Although I mention the criticisms above, it doesn’t mean that I think the TAM is a bad workout or a waste of time. In fact, I think TAM has a lot of good and I can understand why she’s remained popular for over two decades.
The workouts (non-cardio dance portion) only take about 30 minutes, can be completed at a time convenient to you, don’t require much equipment (you only need 3lb weights and a mat) and don’t require much space when using her videos or streaming. TAM can be done in a small apartment without disturbing your neighbors (excluding dance cardio). It’s also a simple program that doesn’t require planning as you simply follow from day 1 through day 90 and the workouts get slightly harder as you progress. For those that find it hard to stick with a program, TAM may be a great way to get into a workout program. You know exactly what you’re supposed to do each day so it’s easy to stay consistent. That doesn’t mean they’re easy workouts though. You will sweat. But that sweat comes with a sense of accomplishment as each time I completed a day, I knew I did something good for myself. Even though I’d be squeezing my butt until it caused a burn, I still got on that mat (I’d recommend a thick one for your knees and wrists) without much self-arguing each day, although some days were much easier than others. The leg workouts always left me drenched in sweat. Even with air conditioning, I always had sweat pouring down my arms during this portion of the workout.

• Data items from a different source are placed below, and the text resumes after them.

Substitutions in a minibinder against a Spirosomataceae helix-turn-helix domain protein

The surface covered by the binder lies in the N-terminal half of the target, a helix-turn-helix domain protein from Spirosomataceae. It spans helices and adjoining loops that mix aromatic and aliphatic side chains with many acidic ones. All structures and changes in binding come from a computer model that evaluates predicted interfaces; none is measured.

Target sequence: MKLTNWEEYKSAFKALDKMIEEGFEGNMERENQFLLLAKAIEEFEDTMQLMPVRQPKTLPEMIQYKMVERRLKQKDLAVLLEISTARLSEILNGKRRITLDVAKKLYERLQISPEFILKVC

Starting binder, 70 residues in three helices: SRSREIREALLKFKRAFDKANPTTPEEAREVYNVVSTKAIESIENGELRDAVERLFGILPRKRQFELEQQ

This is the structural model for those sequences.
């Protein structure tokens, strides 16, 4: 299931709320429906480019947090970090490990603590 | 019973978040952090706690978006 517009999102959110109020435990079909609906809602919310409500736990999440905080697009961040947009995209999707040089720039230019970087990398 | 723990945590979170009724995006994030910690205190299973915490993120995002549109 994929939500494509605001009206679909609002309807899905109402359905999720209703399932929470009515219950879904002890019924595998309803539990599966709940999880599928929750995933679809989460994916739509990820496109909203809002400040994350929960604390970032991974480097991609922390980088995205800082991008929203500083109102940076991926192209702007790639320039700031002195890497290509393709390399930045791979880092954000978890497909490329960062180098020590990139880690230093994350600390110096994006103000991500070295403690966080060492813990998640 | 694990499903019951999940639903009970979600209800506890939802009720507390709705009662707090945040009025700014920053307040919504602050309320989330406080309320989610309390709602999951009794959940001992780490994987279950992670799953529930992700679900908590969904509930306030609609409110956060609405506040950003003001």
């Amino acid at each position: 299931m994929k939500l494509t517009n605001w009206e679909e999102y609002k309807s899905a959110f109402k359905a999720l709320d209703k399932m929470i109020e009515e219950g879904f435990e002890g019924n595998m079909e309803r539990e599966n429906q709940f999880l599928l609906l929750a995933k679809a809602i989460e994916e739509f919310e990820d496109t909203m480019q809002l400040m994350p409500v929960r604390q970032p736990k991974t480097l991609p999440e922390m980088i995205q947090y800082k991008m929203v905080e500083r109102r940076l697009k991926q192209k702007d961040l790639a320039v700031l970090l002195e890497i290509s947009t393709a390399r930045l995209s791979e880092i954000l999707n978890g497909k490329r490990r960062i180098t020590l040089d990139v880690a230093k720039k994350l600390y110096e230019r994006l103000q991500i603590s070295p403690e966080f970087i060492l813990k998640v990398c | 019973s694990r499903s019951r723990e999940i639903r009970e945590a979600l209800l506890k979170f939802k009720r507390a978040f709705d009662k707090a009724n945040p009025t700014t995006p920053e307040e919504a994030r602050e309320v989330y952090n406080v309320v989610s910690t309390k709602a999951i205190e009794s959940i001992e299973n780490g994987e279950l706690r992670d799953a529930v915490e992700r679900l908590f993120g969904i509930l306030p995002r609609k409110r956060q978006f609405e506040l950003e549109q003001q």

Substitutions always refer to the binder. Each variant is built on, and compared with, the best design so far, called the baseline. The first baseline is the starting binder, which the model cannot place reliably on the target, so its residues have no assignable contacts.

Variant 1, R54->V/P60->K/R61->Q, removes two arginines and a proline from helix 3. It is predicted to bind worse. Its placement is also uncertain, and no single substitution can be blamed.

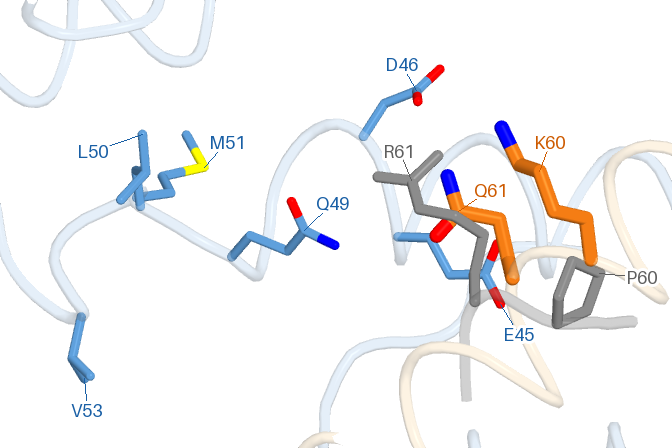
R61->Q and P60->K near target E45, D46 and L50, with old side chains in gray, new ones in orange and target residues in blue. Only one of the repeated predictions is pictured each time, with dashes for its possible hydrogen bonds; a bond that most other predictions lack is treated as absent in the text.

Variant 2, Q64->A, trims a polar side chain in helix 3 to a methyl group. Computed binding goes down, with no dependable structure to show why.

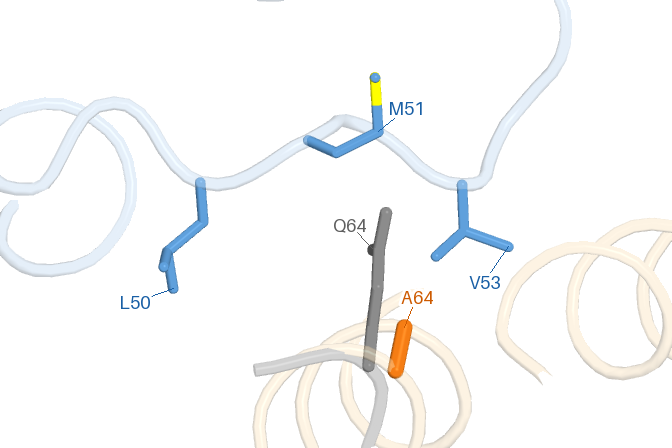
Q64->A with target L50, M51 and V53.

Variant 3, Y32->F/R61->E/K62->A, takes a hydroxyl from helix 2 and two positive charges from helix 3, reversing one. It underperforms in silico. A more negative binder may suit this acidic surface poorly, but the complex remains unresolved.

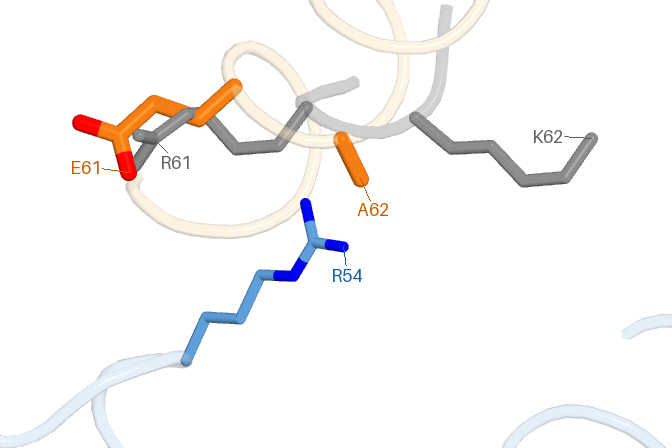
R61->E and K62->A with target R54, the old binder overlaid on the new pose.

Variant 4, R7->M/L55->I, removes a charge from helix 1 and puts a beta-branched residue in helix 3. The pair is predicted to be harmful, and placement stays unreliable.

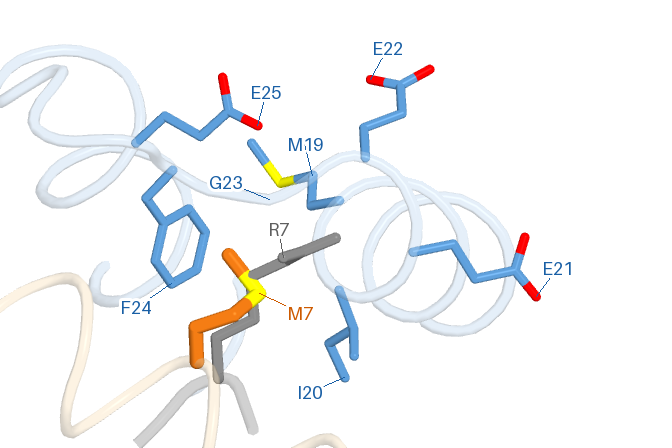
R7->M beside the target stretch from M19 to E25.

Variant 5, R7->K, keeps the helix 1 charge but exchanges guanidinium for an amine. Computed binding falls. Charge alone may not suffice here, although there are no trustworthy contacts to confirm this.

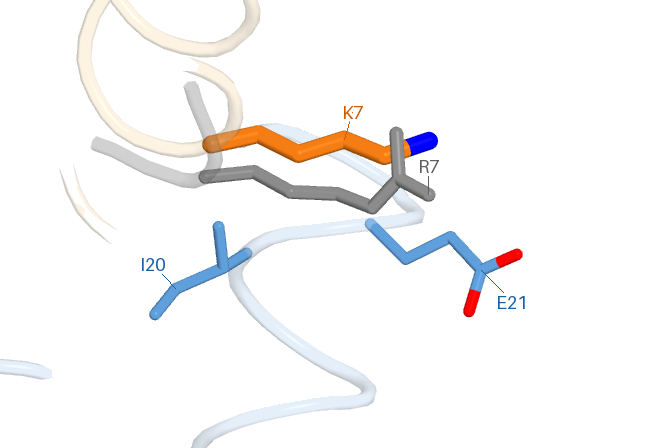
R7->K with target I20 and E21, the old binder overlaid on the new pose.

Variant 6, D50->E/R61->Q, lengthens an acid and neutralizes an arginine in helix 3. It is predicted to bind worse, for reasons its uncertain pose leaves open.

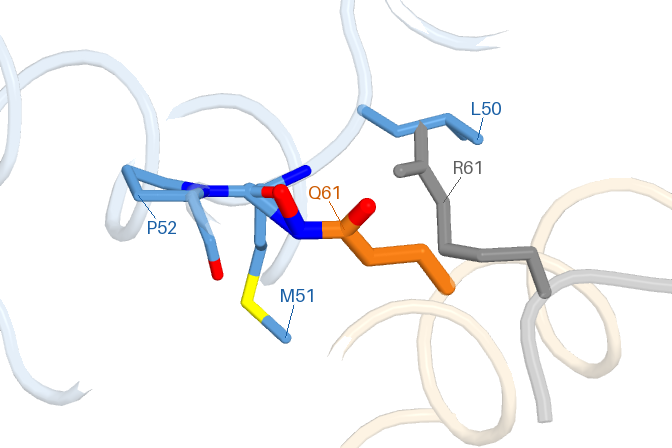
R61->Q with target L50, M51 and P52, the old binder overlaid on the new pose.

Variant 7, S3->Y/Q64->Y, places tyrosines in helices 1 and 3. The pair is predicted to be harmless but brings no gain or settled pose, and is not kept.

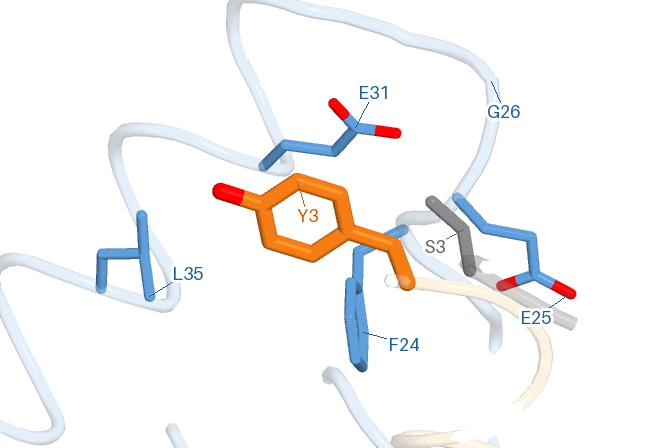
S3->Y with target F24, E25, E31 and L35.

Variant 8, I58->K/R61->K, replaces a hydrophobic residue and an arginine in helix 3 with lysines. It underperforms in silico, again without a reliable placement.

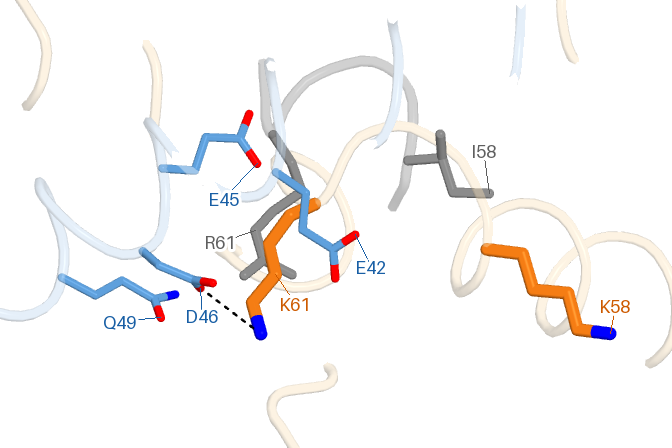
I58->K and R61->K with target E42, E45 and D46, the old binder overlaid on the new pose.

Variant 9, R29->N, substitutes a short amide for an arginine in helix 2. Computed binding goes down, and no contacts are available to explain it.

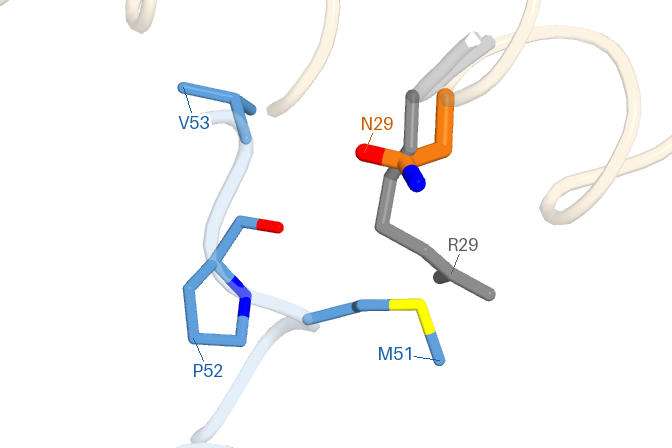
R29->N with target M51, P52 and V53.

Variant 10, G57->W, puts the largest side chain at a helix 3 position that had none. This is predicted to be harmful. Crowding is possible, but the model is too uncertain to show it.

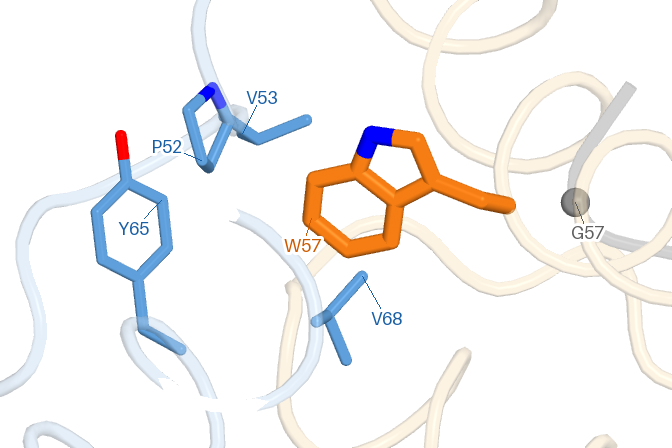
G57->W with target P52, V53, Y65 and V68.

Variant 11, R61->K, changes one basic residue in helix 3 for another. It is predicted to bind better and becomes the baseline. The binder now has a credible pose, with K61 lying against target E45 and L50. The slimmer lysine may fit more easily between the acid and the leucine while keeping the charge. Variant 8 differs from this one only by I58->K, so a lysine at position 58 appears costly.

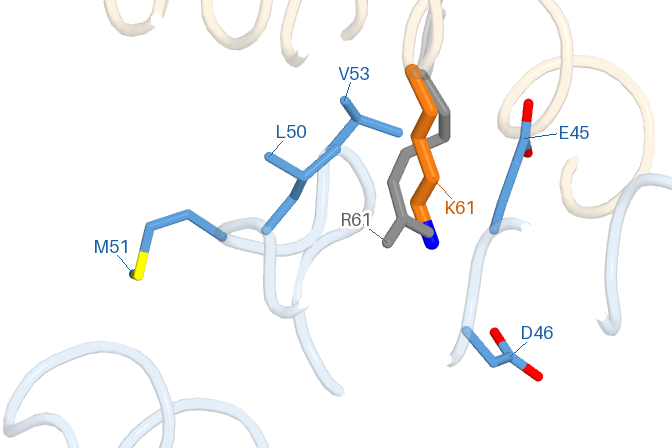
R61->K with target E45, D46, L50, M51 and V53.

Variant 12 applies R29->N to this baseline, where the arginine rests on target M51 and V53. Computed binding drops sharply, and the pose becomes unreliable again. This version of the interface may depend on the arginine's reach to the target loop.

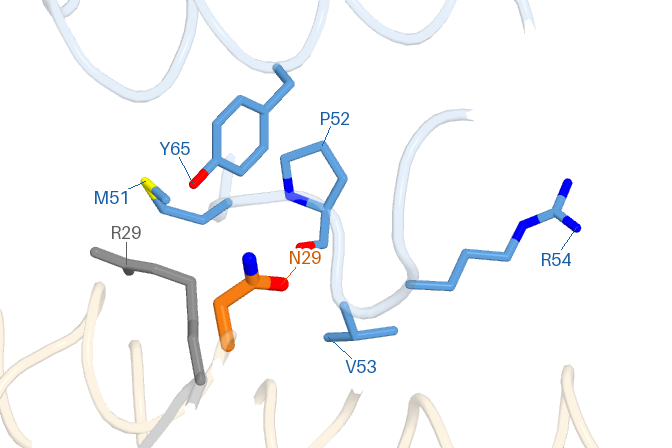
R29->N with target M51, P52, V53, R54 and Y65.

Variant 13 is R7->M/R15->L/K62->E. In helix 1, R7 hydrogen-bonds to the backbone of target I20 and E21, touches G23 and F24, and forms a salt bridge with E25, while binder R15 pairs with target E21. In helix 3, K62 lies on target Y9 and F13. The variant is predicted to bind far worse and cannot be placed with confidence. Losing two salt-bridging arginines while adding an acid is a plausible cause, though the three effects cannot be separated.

Whether I would recommend TAM to someone else would depend on what their goals are and where they are in life. If you are just getting started on following a structured program and want an easy-to-follow plan or have stuck with mostly cardio exercises and want some “toning” of your muscles, then TAM may be good for you (although I’d never recommend the dance portion of her videos for the sake of your knees). Although my results weren’t as drastic as I had hoped (specifics are above), I did notice my legs, abs, and arms felt harder and stronger starting around day 50 of the program. It would be on me to lose more fat for those results to be more visible, but my body was definitely tighter in those areas.
If you are trying to gain legitimate muscle and strength, which I would recommend we all do especially if you’re 40 and over, then TAM probably isn’t a good fit for you unless you’re just beginning. The lack of weights over 3lbs aren’t enough to push muscle growth past the very beginning phase. Before TAM I was able to do a curl up from a dead hang, but I dropped all strength training when starting her workouts to keep the results fair. However, when I attempted a curl up again I could no longer complete one which was a huge bummer as I need to hold onto all the muscle I can and continue to add more to avoid weakness and possible injury as time continues to creep by.
Now that the 90 days are over will I continue with TAM? No. Near the end of the program I started to miss lifting weights. With the failure of my curl up and the worry of muscle loss, I returned to strength training, but this time I took some lessons from TAM and implemented a structured program with an easy-to-follow plan to help me stay consistent. I was also growing bored with the TAM workouts (this is a pattern of mine). My mood and reluctance to complete the day would sometimes depend on the level I was doing as some workouts were far more enjoyable than others. When the 90 days were over, I was ready to return to weights and make the old new again.